Task prompt:
A line belongs in the answer only if it contains the word "patch"; copy every such line from the listing below.

Given data:
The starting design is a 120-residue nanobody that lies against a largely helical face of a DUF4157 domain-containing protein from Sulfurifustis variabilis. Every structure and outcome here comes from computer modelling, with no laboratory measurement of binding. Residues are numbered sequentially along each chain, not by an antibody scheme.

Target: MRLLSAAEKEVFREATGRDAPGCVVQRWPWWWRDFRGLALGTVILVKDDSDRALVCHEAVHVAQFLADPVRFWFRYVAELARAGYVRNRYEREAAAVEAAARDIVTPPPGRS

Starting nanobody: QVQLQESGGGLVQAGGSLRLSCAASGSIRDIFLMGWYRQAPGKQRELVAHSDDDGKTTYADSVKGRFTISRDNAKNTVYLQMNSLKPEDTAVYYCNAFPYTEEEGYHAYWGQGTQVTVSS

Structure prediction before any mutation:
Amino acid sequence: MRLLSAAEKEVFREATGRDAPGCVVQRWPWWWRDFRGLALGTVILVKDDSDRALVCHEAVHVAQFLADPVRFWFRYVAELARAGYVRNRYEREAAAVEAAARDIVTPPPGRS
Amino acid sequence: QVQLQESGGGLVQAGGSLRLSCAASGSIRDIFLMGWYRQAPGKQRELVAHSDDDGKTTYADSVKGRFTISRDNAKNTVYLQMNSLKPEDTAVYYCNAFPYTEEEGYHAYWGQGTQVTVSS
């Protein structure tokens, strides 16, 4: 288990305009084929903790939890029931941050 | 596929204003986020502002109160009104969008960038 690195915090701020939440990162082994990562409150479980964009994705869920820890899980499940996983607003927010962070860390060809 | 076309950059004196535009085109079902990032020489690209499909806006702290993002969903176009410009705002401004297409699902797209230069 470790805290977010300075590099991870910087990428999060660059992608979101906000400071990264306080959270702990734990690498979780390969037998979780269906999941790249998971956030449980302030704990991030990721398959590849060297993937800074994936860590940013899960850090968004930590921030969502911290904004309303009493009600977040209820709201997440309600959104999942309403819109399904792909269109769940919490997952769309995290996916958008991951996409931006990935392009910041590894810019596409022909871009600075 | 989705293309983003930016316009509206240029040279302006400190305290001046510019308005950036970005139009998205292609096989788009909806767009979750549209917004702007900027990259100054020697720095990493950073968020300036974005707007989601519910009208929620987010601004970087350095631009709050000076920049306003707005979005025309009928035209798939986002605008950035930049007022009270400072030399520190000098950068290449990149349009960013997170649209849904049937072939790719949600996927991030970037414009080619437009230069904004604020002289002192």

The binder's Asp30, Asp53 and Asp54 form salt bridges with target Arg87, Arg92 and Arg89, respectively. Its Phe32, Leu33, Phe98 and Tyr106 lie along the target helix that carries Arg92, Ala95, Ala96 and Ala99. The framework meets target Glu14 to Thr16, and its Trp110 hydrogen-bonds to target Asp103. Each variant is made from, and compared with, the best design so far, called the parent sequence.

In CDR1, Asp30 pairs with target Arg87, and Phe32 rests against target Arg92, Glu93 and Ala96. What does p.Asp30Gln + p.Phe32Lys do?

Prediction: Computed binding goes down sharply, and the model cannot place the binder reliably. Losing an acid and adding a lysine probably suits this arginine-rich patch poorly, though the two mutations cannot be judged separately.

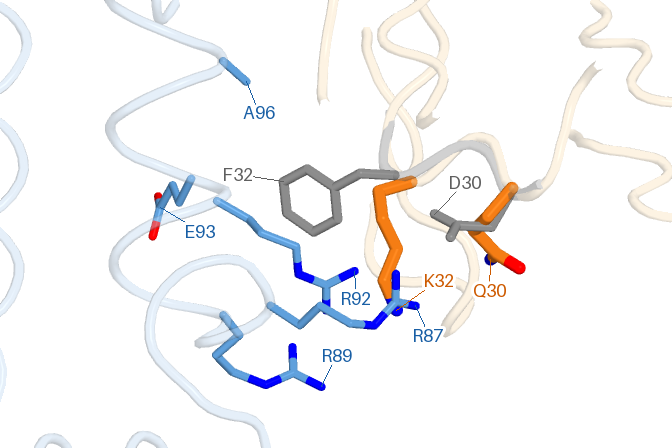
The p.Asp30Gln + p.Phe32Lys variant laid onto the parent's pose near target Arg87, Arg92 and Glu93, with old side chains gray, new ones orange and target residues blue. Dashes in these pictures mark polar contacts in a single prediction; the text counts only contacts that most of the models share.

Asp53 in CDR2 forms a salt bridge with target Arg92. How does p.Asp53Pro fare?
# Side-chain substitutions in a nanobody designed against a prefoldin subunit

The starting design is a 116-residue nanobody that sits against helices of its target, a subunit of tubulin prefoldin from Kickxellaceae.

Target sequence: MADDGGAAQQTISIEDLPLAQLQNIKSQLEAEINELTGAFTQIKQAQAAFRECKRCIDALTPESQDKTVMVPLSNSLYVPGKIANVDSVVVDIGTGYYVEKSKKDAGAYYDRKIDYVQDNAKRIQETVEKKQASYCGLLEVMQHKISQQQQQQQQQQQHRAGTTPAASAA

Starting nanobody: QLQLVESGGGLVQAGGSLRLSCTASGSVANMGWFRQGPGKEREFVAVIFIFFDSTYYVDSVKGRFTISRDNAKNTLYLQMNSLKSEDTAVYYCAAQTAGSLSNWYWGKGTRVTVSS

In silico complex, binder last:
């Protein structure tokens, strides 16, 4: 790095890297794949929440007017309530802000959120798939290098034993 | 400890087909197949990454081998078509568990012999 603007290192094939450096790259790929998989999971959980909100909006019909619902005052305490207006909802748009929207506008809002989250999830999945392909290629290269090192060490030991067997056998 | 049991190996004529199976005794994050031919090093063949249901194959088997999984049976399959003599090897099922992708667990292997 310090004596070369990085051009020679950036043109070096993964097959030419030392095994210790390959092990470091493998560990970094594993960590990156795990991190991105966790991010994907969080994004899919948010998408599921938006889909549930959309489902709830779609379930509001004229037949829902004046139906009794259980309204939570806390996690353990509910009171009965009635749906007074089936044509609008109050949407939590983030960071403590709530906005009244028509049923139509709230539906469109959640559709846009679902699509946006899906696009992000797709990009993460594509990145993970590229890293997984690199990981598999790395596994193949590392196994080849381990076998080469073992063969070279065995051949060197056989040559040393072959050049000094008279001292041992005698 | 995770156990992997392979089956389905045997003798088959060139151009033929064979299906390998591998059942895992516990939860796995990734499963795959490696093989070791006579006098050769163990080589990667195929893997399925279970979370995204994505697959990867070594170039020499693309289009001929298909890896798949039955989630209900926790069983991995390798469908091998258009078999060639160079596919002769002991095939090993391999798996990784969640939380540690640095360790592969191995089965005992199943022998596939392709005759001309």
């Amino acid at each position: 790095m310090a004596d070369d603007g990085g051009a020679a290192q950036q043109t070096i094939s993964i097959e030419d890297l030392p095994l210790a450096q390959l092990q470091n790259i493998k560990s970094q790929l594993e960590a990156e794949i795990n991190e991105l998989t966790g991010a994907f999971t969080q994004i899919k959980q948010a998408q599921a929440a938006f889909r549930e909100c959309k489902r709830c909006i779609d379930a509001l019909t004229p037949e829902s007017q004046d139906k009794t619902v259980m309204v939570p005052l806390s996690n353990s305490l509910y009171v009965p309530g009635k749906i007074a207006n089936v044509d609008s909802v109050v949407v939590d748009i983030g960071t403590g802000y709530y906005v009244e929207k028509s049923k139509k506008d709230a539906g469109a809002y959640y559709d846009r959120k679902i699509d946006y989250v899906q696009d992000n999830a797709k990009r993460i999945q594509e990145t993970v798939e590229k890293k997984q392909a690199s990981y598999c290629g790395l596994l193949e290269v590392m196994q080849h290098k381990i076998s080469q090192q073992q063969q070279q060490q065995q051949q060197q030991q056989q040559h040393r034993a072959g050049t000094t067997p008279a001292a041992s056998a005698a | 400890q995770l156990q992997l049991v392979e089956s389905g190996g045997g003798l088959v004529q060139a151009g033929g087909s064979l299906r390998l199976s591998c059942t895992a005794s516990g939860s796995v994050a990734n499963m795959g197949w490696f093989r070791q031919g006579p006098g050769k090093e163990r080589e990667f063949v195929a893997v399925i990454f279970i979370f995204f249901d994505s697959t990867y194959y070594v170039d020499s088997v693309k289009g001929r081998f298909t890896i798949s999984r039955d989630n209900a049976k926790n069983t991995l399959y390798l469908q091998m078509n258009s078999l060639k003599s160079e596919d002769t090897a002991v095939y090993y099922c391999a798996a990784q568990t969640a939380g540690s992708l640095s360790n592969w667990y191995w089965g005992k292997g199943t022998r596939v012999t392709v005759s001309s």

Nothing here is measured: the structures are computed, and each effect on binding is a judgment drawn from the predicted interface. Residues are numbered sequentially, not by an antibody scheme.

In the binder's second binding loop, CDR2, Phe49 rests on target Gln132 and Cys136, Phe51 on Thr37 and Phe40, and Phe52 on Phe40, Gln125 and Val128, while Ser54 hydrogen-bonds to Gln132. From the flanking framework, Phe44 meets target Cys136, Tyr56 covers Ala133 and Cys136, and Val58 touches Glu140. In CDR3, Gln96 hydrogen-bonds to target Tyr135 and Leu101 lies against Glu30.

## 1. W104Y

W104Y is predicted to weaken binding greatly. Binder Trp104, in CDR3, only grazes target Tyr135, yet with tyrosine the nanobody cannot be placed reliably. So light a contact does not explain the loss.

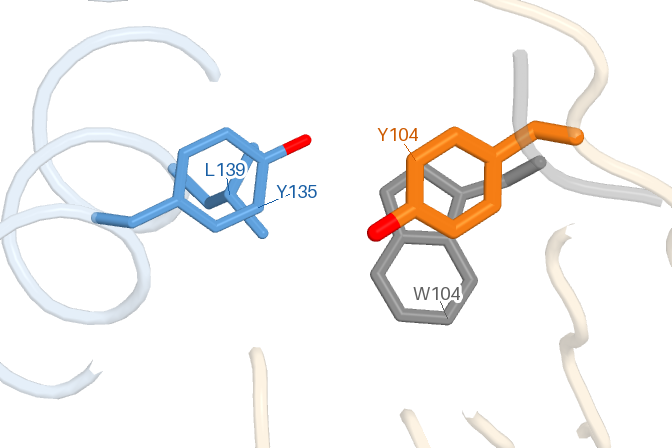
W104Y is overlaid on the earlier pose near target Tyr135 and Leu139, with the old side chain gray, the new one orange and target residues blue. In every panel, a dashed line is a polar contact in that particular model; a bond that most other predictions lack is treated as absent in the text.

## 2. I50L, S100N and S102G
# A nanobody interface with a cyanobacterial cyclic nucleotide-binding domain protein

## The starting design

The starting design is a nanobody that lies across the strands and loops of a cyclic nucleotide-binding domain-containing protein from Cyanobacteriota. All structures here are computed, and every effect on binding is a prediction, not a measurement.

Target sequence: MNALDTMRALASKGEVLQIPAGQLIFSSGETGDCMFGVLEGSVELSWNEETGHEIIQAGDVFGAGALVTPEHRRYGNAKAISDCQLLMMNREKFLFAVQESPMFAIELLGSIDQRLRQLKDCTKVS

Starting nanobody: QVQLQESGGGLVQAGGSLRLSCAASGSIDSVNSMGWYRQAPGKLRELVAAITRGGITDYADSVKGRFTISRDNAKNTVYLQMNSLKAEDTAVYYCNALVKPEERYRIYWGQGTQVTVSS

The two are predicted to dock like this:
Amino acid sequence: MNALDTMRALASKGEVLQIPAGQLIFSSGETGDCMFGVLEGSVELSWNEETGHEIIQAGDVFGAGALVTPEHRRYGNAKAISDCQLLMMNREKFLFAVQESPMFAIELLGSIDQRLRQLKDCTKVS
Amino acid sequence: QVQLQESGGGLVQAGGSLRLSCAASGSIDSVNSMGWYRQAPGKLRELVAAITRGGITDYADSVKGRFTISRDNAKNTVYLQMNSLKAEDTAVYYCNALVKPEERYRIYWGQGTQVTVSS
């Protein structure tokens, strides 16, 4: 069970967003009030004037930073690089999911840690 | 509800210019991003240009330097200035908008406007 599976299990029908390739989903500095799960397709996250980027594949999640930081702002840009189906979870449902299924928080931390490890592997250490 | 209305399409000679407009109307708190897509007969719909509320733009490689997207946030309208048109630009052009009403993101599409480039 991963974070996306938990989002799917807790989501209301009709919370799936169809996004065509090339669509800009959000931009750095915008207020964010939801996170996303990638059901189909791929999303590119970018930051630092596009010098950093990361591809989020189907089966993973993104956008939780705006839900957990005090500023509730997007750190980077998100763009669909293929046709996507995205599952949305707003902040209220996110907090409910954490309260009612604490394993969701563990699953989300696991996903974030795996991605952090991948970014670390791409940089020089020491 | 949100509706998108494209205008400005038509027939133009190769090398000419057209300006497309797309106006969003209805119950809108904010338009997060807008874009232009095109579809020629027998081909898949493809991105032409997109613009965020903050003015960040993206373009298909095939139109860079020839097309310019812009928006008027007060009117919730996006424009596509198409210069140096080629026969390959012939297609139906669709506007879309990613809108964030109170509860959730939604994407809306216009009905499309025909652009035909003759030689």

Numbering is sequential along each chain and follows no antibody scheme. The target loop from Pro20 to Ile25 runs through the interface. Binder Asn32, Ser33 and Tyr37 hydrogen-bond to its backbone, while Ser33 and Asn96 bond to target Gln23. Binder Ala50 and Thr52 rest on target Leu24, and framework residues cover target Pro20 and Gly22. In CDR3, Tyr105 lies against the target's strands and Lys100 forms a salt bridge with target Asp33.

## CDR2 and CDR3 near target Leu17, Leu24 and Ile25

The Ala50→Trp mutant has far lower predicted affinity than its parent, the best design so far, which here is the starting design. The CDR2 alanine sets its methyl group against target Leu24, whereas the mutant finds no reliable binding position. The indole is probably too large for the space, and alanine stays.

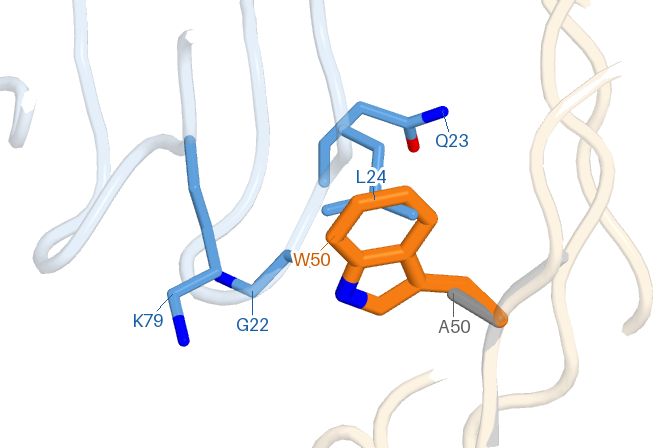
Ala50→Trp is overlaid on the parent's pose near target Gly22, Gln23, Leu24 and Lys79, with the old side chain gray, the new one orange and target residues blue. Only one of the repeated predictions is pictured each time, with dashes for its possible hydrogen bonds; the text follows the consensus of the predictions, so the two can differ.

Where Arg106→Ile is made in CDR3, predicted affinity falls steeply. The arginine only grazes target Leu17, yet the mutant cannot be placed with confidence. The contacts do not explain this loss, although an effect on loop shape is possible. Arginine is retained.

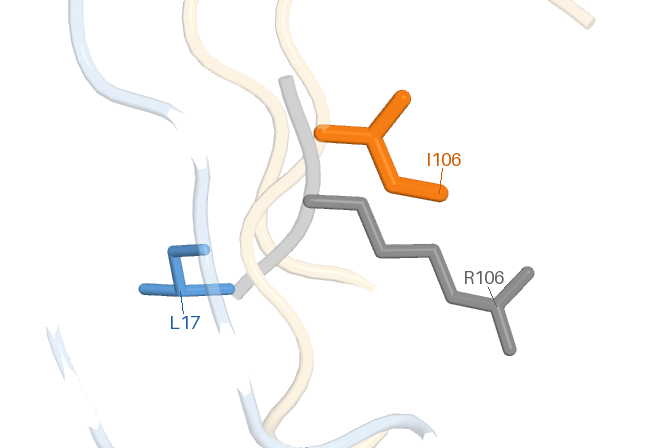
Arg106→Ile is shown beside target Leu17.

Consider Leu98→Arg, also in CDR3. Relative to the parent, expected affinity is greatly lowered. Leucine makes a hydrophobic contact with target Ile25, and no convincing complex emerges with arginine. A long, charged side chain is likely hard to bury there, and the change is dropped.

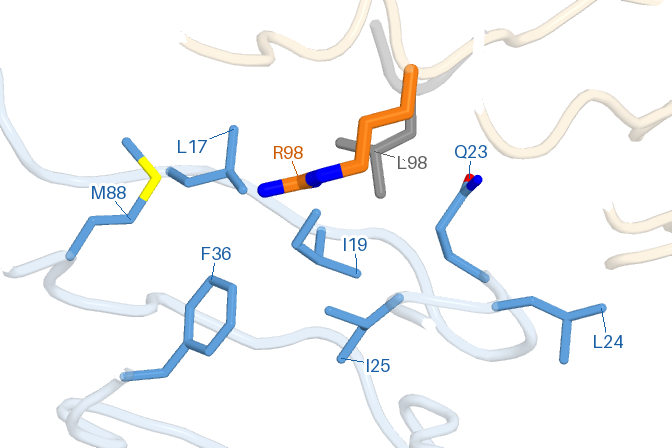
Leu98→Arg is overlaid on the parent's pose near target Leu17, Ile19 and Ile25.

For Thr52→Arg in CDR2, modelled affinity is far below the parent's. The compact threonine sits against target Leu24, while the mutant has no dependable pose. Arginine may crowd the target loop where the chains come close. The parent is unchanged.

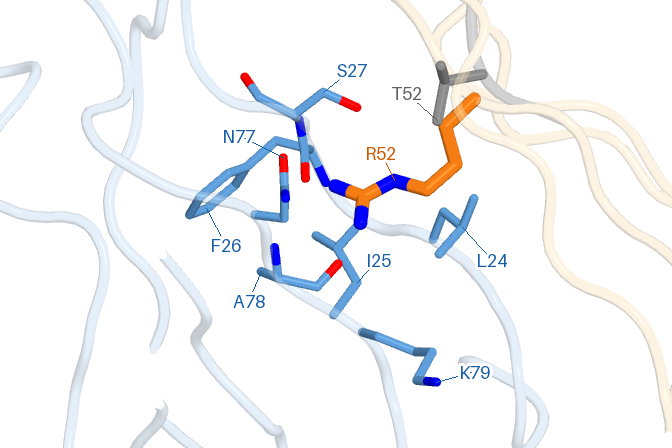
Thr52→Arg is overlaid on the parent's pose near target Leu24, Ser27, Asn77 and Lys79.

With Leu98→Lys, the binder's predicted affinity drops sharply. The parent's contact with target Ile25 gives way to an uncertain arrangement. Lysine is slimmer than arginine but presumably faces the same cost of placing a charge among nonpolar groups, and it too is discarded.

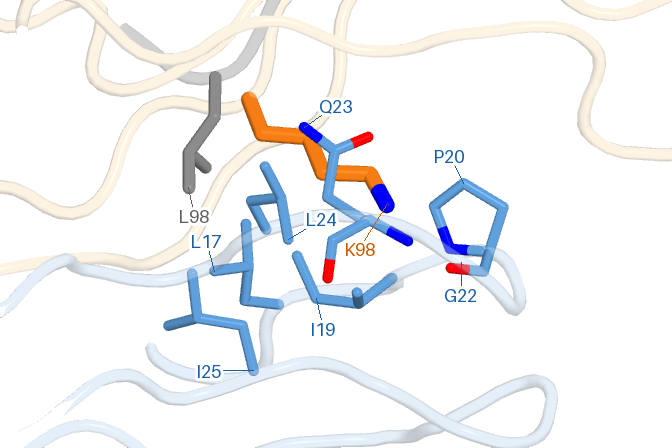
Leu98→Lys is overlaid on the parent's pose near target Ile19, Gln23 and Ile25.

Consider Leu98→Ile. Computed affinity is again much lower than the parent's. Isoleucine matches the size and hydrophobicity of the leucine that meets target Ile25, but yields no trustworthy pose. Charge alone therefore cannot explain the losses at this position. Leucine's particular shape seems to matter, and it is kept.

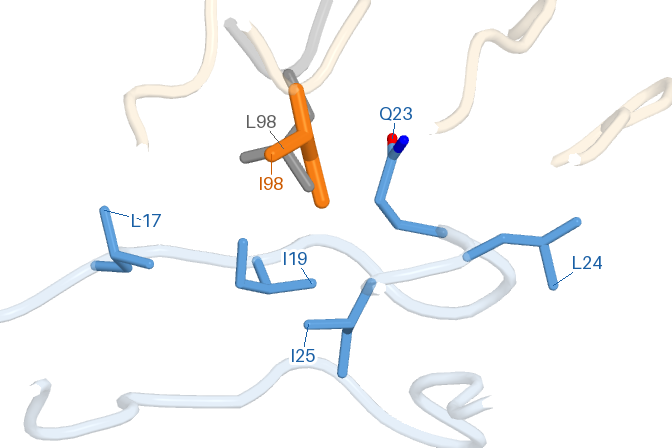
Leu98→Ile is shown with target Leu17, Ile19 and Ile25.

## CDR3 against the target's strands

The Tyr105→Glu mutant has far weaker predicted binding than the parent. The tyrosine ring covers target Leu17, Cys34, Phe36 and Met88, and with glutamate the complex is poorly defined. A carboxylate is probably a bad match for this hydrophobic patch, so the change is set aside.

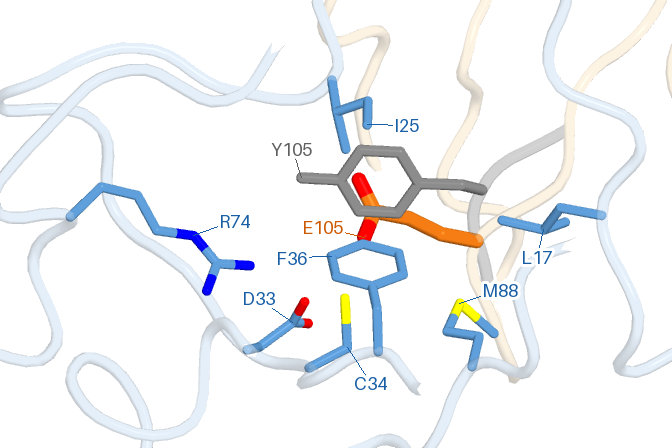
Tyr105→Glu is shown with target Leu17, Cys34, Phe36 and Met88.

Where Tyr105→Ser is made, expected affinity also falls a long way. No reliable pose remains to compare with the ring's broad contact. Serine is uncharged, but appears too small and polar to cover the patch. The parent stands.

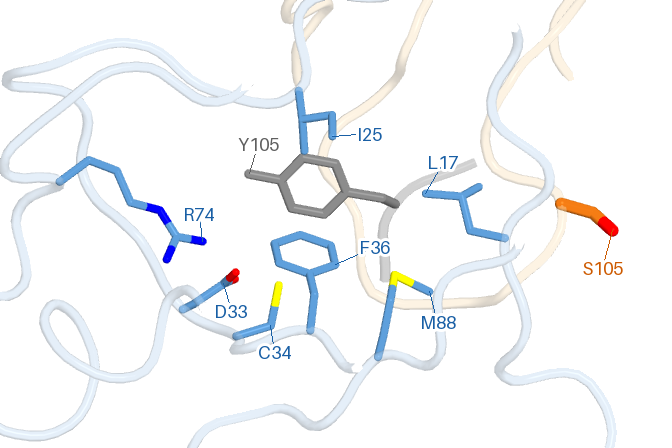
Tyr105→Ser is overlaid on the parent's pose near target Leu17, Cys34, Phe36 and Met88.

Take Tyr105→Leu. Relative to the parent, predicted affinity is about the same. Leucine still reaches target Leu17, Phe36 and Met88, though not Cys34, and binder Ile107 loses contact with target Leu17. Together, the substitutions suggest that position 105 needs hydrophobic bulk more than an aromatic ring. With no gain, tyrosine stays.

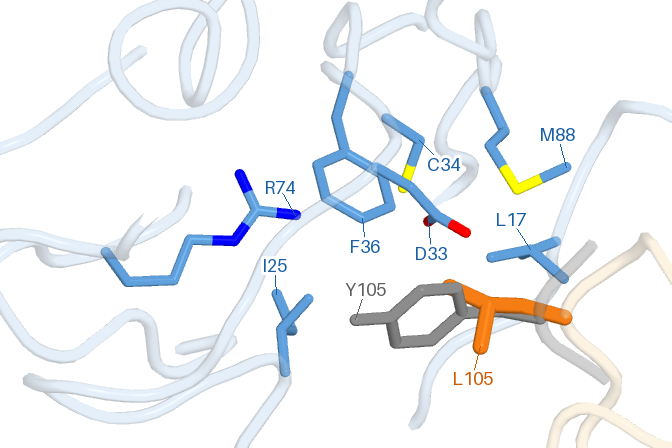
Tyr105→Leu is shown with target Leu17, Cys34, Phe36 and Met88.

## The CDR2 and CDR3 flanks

Written answer:
Prediction: Computed binding goes down sharply, and the model cannot place the binder reliably. Losing an acid and adding a lysine probably suits this arginine-rich patch poorly, though the two mutations cannot be judged separately.
The Tyr105→Glu mutant has far weaker predicted binding than the parent. The tyrosine ring covers target Leu17, Cys34, Phe36 and Met88, and with glutamate the complex is poorly defined. A carboxylate is probably a bad match for this hydrophobic patch, so the change is set aside.
Where Tyr105→Ser is made, expected affinity also falls a long way. No reliable pose remains to compare with the ring's broad contact. Serine is uncharged, but appears too small and polar to cover the patch. The parent stands.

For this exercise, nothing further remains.